Article 8 (1) (a) says: That "there shall be no obligation to give any citizen, - (a) information, disclosure of which would prejudicially affect the sovereignty and integrity of India, the security, strategic, scientific or economic interests of the State, relation with foreign State or lead to incitement of an offence." This is enough to cover for 100 years all blunders and mischief by those who have made India's modern history. Further, Article 23 says: "No court shall entertain any suit, application or other proceeding in respect of any order made under this Act and no such order shall be called in question otherwise than by way of an appeal under this Act."
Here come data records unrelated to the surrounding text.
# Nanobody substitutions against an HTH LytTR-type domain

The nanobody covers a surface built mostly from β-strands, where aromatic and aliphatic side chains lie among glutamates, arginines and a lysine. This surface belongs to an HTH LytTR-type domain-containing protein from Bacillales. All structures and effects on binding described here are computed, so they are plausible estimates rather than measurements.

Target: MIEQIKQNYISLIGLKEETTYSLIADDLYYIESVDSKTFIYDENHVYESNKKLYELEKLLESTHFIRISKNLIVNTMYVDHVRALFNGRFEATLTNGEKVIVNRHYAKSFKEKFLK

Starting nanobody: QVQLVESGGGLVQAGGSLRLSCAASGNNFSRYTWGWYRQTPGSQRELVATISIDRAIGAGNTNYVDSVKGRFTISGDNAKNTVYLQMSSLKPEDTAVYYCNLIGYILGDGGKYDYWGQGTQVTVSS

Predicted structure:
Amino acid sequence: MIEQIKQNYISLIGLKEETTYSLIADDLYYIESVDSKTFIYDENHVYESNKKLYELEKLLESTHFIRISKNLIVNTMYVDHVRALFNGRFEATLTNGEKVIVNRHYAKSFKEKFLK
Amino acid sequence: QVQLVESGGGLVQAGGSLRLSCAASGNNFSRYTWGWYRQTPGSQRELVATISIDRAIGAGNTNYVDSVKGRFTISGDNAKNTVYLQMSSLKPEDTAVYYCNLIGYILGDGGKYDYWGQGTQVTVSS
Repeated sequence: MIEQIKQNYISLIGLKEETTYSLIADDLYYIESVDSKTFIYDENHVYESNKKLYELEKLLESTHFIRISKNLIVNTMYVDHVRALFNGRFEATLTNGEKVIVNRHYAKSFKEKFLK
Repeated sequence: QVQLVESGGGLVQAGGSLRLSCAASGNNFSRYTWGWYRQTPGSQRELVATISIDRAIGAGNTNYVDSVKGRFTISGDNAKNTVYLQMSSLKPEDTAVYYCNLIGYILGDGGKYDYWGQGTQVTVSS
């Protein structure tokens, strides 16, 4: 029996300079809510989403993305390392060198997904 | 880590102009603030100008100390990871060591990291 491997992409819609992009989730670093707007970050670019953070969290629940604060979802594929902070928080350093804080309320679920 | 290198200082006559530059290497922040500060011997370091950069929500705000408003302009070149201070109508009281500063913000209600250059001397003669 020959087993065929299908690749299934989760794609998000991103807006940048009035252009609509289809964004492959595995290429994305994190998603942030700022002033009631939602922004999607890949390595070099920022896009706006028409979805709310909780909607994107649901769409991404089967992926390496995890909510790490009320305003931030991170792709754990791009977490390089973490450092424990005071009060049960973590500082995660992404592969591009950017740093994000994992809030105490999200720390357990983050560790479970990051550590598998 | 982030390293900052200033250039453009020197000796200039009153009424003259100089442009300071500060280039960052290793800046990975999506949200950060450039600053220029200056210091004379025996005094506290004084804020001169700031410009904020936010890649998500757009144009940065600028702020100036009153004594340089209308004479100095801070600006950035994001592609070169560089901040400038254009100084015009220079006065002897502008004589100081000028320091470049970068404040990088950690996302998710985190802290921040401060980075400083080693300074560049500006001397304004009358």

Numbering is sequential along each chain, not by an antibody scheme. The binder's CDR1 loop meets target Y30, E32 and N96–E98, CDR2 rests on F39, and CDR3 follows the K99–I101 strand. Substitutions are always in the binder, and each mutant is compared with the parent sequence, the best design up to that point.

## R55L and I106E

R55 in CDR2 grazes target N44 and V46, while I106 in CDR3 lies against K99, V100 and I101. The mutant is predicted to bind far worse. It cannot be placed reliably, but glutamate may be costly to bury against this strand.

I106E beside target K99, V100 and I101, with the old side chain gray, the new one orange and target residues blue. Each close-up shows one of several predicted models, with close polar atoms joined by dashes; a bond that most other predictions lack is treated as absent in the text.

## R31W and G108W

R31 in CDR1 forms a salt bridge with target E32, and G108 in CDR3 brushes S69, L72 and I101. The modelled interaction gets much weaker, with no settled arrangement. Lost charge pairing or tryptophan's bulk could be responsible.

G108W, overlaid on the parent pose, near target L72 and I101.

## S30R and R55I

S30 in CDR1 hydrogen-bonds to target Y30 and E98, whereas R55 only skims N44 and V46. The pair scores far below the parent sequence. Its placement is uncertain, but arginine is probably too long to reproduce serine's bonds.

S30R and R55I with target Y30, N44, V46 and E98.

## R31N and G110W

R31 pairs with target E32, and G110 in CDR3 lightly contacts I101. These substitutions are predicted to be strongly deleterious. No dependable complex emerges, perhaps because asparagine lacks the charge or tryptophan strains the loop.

This automatically bars any scholar or organisation from doing what is regularly done in the US: Asking a court to verify if a specific classification is still justified after 30 years. Incidentally, the US Freedom of Information Act "establishes a presumption that records in the possession of agencies and departments of the executive branch of the US Government are accessible to the people". This is not the case in India.
Further, files pertaining to security agencies such as the IB, RAW, etc., do not come under the purview of the new Act. Therefore, 'sponsored' politicians will continue to be well protected. In the present circumstances, they can sleep soundly. No skeleton will ever be found in their cupboards except if it comes from abroad, which can be easily dismissed as the work of 'foreign hands'. Then, another consequence of the recent revelations: It blows apart Indian foreign policy's best-nurtured myth - that India was a non-aligned nation during the Cold War.
A last point should not be forgotten. To find significant documents in any archive is not a day's work like many seem to believe in India. It requires painstaking and protracted efforts by devoted history lovers who are well aware of the historical background of the period they are researching. Unfortunately, instead of sponsoring honest historians, the rulers in Delhi prefer sycophants who will protect their interests. The saga of the infamous Towards the Freedom project bears witness that only tainted (red) 'scholars' can have access to original documents. The 'sponsorship' business goes on.
And what about the Indian press? Mitrokhin says that the KGB could plant at will articles in at least 10 newspapers. Is the situation different today? Not so much, the difference is that 'sponsors' have no ideology (except money) anymore.